> [Work order] Return, from the listing below, each line where the word "outcome" appears.
>>>>>
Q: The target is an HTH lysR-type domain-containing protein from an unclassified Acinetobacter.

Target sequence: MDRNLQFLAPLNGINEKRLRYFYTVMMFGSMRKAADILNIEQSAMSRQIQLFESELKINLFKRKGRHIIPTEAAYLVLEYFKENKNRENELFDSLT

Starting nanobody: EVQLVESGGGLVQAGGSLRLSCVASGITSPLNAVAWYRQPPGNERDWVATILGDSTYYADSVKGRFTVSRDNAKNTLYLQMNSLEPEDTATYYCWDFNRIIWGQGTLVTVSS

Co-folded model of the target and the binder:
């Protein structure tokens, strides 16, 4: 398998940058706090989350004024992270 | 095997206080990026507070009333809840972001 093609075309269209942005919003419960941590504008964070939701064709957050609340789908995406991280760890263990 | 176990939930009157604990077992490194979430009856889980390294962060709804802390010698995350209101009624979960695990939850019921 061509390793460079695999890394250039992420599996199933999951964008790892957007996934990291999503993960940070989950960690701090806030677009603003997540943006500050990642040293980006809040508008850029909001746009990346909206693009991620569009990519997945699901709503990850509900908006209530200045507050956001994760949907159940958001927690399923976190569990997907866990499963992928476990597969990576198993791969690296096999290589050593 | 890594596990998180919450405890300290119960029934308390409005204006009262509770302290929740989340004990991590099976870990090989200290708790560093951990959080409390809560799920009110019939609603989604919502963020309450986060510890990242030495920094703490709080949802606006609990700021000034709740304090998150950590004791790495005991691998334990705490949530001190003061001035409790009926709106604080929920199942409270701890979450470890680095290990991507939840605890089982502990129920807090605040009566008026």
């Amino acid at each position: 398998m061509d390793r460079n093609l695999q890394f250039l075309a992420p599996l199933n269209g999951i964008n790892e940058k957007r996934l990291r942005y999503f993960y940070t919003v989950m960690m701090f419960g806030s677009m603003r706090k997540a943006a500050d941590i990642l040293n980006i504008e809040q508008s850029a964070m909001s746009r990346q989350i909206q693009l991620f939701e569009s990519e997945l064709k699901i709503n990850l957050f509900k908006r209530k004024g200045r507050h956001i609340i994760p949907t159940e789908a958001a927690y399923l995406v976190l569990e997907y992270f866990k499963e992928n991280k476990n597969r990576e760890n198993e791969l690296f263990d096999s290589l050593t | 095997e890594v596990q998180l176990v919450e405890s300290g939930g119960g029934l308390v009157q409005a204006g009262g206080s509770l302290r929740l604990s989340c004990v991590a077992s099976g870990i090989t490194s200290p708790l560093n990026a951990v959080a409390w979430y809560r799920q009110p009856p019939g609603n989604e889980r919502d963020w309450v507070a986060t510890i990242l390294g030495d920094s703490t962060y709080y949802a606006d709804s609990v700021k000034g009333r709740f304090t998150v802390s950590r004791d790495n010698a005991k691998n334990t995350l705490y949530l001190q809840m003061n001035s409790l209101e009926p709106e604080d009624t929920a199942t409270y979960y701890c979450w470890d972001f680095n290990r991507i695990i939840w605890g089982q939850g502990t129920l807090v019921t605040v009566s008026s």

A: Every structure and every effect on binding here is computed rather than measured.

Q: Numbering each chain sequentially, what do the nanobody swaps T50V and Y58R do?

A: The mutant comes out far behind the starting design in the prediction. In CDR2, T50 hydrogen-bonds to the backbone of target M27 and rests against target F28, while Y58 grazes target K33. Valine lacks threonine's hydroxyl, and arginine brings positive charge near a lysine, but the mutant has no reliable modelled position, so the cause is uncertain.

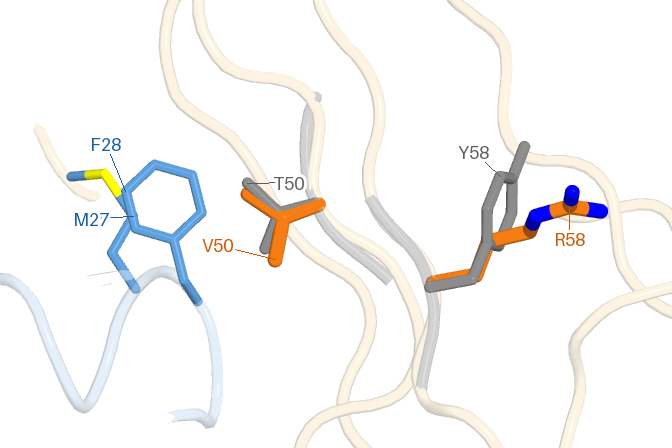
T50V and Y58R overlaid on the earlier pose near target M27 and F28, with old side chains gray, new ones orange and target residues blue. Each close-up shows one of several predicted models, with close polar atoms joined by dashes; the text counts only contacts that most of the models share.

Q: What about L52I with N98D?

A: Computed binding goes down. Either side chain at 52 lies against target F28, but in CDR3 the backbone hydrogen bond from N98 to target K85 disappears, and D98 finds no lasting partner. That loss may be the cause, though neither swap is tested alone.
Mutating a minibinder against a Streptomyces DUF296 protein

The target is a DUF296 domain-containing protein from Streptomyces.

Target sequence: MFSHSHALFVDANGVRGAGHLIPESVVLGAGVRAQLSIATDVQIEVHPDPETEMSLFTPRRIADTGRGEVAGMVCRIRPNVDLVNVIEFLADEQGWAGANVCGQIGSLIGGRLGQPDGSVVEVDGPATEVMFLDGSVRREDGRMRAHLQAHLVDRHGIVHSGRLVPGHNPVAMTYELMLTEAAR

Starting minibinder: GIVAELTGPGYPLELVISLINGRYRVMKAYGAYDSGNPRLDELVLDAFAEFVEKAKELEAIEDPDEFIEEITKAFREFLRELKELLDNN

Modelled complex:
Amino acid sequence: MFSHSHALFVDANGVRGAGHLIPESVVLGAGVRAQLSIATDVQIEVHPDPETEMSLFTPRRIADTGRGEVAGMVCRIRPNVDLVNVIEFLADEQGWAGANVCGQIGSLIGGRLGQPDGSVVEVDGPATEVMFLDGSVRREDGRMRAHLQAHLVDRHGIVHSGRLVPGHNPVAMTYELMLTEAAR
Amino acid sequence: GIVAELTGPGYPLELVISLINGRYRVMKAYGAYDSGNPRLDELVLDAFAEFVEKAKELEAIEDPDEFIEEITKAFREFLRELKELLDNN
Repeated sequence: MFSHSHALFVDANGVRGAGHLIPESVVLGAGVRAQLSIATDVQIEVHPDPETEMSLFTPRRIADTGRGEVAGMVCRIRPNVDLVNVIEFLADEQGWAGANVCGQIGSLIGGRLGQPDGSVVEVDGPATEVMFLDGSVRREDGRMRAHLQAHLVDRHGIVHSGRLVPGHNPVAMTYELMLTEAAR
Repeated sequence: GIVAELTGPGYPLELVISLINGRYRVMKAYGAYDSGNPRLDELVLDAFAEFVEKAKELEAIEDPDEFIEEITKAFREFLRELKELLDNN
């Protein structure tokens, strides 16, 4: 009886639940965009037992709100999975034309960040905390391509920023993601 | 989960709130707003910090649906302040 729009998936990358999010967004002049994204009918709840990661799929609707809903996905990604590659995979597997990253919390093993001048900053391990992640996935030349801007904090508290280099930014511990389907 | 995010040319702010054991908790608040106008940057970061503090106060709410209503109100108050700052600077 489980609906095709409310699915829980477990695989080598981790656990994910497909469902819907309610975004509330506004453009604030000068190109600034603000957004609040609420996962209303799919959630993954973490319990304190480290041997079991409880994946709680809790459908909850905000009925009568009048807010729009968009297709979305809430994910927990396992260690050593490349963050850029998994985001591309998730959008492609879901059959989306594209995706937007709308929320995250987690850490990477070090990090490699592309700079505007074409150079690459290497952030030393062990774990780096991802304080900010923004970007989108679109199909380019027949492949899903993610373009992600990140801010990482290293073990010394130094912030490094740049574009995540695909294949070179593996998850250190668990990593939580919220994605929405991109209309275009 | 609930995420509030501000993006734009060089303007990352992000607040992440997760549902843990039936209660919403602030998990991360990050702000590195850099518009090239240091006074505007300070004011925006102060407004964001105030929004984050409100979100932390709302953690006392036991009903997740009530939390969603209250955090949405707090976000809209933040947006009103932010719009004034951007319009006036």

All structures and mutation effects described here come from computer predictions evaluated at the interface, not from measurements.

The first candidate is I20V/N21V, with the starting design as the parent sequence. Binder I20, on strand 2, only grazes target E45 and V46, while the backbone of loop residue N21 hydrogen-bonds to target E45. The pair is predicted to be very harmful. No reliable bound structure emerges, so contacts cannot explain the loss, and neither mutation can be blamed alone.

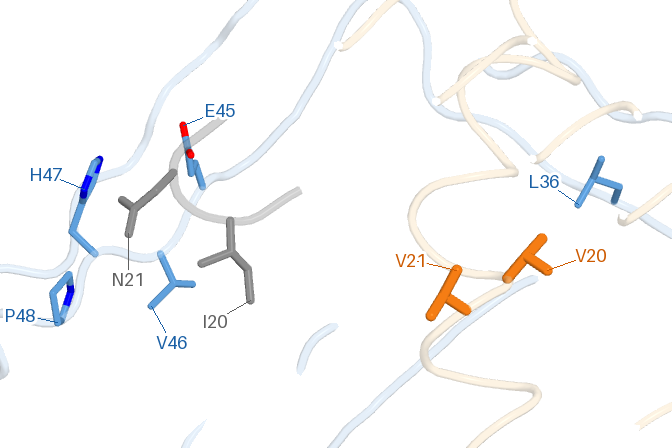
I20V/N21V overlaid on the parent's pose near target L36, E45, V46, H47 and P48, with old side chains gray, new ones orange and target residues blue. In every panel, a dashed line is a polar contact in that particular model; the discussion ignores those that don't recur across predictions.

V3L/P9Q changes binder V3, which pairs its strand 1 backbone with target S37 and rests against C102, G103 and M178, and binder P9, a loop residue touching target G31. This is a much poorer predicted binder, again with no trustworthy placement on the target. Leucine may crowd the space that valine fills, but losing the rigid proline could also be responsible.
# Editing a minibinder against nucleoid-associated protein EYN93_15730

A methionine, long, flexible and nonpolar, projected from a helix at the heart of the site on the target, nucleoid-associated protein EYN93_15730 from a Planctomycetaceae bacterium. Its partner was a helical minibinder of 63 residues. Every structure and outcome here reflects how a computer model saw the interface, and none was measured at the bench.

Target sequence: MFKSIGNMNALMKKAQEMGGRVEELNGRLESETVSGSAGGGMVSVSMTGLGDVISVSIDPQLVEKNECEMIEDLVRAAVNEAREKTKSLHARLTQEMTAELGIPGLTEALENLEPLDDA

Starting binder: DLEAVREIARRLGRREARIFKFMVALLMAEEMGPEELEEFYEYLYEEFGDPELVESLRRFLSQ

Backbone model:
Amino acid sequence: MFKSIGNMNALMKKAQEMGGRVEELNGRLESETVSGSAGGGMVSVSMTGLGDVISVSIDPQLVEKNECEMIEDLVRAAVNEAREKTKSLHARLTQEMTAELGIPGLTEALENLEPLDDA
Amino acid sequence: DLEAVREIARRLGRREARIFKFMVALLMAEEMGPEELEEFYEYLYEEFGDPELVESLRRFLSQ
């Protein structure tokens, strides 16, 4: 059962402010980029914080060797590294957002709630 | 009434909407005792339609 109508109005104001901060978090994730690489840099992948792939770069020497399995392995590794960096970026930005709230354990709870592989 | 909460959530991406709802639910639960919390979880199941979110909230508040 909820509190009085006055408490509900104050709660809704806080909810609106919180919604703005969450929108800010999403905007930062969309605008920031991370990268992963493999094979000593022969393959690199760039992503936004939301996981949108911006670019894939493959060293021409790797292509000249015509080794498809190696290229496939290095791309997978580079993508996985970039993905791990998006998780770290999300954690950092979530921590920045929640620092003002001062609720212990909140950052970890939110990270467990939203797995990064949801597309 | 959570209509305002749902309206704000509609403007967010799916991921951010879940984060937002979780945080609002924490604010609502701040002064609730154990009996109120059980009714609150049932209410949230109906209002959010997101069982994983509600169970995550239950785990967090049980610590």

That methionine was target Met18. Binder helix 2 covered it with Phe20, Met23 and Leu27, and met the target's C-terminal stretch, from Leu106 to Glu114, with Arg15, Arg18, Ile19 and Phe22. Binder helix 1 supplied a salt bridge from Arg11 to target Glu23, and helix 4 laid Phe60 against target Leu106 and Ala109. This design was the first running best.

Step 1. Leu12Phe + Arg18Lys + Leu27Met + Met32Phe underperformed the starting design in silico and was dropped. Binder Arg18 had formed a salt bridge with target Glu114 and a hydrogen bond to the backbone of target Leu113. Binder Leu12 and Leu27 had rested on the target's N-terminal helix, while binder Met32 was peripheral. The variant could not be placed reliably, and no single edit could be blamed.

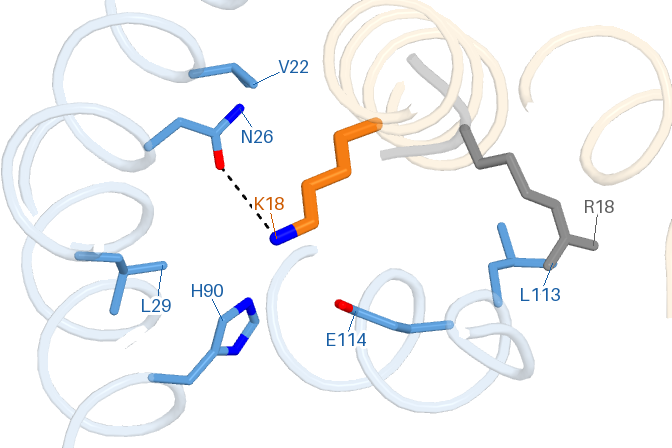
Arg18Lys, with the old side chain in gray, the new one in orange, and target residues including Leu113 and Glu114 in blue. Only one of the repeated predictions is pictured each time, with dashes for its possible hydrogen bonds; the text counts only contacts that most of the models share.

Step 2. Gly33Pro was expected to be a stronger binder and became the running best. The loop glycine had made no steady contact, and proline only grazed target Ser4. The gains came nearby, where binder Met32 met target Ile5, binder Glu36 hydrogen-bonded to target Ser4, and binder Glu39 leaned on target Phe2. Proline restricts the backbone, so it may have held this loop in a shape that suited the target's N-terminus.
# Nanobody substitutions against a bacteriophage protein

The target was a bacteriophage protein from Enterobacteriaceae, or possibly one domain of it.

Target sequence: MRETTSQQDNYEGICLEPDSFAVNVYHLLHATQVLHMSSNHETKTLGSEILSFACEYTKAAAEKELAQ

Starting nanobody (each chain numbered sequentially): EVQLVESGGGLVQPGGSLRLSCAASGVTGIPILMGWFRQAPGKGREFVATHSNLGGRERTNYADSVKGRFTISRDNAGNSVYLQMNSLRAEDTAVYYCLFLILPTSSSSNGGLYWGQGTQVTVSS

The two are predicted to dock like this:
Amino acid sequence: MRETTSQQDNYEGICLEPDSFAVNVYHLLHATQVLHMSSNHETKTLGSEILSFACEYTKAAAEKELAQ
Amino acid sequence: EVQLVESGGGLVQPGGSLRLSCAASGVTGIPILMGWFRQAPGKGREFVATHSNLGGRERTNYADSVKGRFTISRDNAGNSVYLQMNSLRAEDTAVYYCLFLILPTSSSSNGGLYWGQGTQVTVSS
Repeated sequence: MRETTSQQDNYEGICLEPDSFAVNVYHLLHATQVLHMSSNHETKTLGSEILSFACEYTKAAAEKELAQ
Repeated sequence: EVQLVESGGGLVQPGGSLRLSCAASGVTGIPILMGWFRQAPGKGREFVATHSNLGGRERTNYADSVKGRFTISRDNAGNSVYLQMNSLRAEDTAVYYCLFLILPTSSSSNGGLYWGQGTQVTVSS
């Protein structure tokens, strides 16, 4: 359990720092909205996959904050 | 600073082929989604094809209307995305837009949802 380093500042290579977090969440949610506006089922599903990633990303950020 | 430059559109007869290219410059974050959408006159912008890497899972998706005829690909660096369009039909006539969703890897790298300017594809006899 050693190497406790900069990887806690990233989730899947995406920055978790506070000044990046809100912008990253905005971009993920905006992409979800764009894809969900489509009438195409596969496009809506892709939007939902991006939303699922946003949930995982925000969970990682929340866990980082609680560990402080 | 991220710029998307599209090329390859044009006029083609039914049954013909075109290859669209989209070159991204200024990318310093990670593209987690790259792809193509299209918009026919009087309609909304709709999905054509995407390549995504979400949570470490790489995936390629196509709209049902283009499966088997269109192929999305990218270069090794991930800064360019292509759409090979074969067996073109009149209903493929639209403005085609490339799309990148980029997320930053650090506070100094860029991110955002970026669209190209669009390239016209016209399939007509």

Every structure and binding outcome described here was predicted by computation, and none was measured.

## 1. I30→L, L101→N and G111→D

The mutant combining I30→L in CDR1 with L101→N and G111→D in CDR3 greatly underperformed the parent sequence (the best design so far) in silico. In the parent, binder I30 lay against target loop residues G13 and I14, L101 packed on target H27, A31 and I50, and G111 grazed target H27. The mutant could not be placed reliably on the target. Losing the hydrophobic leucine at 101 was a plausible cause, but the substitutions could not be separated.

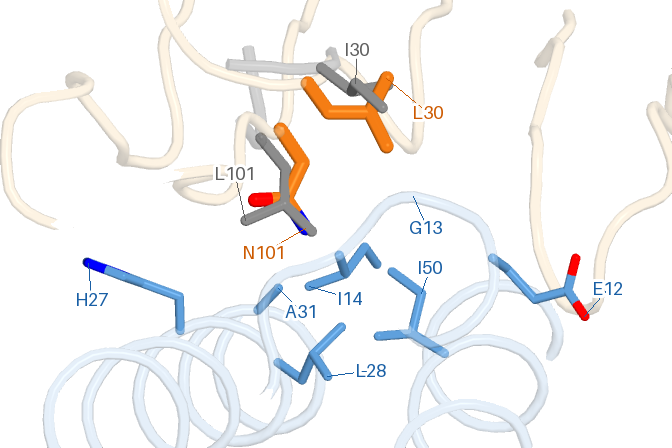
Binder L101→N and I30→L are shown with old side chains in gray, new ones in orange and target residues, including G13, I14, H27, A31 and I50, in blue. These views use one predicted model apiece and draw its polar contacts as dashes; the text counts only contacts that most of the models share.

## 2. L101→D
<<<<<
> [Answer space]
A methionine, long, flexible and nonpolar, projected from a helix at the heart of the site on the target, nucleoid-associated protein EYN93_15730 from a Planctomycetaceae bacterium. Its partner was a helical minibinder of 63 residues. Every structure and outcome here reflects how a computer model saw the interface, and none was measured at the bench.
Every structure and binding outcome described here was predicted by computation, and none was measured.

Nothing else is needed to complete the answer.